• _What the task requires_: Run through the records and, wherever a line holds the word "running", return that line.

• _Data for processing_:
=======

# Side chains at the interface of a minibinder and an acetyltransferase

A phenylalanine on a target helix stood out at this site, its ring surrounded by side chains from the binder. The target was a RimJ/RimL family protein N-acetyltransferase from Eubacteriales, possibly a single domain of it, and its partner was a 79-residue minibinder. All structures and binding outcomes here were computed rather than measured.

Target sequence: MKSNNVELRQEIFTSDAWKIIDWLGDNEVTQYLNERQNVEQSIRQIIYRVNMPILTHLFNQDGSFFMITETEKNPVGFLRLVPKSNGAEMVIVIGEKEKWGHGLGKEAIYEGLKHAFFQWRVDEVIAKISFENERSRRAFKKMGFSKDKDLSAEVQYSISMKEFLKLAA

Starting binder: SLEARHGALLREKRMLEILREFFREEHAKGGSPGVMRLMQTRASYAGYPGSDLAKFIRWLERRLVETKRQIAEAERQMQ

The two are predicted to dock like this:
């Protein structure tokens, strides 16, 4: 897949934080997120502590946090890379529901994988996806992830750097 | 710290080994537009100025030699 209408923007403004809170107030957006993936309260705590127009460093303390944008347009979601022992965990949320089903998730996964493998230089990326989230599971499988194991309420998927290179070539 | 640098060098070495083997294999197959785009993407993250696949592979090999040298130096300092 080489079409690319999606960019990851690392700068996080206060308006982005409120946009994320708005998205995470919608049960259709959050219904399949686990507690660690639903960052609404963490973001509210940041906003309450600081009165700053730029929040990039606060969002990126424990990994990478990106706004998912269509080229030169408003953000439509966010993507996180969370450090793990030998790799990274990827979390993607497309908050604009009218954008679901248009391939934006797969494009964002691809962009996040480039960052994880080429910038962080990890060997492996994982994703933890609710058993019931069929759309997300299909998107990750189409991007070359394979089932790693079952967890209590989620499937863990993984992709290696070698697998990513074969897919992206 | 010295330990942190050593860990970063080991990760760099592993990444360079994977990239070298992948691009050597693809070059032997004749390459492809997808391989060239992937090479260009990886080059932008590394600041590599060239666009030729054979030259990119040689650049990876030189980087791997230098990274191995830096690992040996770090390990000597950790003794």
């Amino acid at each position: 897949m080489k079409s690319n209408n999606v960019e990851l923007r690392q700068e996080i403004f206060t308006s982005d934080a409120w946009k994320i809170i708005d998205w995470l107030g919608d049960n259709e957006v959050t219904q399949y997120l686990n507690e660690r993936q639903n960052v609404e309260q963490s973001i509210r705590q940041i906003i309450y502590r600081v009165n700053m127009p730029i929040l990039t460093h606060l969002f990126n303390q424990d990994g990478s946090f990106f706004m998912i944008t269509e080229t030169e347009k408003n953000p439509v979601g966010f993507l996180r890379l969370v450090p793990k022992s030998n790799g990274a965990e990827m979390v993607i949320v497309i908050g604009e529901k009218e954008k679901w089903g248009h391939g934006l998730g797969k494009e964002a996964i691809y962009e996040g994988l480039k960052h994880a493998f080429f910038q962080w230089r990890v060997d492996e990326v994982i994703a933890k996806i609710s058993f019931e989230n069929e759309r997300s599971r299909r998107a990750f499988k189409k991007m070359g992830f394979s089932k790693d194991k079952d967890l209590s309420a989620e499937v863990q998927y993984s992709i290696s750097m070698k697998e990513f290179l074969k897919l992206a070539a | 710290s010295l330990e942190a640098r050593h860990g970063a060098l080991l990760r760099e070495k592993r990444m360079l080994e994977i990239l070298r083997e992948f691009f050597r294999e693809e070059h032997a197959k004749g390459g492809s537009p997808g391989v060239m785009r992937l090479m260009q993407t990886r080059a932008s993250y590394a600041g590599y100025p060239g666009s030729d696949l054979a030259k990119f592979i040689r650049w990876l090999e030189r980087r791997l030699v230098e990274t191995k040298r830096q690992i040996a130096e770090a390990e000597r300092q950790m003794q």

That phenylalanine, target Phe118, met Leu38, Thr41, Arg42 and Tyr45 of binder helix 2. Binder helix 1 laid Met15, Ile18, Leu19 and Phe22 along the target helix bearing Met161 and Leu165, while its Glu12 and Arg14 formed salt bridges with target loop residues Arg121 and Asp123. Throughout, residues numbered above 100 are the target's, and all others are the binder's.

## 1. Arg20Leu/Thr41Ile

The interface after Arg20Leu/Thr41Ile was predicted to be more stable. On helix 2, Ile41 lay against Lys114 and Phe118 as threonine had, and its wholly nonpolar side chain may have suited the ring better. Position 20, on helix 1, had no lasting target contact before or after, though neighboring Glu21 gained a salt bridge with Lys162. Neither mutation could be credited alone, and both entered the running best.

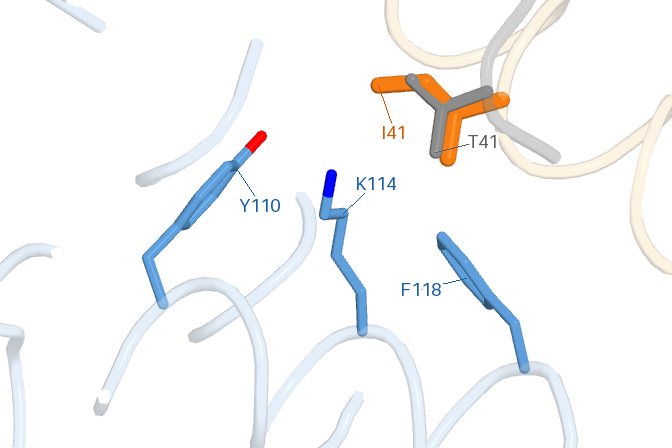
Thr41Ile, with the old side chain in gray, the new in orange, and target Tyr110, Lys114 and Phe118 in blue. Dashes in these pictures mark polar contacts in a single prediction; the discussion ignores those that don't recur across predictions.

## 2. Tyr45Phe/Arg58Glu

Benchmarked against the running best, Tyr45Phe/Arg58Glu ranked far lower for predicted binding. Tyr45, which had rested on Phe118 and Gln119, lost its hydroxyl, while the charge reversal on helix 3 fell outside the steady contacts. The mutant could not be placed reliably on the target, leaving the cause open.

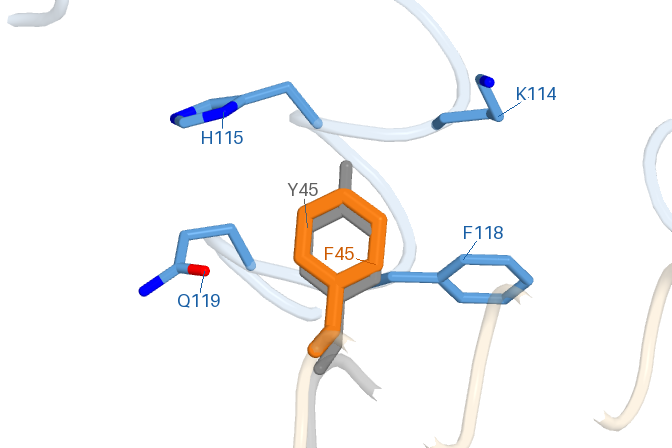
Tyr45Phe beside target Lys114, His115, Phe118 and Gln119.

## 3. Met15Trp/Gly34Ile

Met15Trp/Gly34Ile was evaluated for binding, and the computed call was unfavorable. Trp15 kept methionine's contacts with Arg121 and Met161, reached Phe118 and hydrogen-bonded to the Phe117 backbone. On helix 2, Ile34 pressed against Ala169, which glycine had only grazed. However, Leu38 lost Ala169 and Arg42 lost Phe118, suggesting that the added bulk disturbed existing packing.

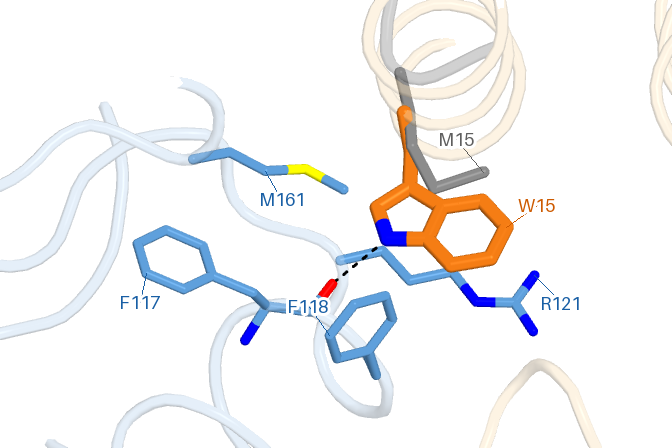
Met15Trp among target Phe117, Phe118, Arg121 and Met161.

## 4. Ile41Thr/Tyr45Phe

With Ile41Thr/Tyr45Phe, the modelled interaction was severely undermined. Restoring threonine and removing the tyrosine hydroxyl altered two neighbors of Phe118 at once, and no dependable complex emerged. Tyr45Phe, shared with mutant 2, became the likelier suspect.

=======

• _Finished task_:
The interface after Arg20Leu/Thr41Ile was predicted to be more stable. On helix 2, Ile41 lay against Lys114 and Phe118 as threonine had, and its wholly nonpolar side chain may have suited the ring better. Position 20, on helix 1, had no lasting target contact before or after, though neighboring Glu21 gained a salt bridge with Lys162. Neither mutation could be credited alone, and both entered the running best.
Benchmarked against the running best, Tyr45Phe/Arg58Glu ranked far lower for predicted binding. Tyr45, which had rested on Phe118 and Gln119, lost its hydroxyl, while the charge reversal on helix 3 fell outside the steady contacts. The mutant could not be placed reliably on the target, leaving the cause open.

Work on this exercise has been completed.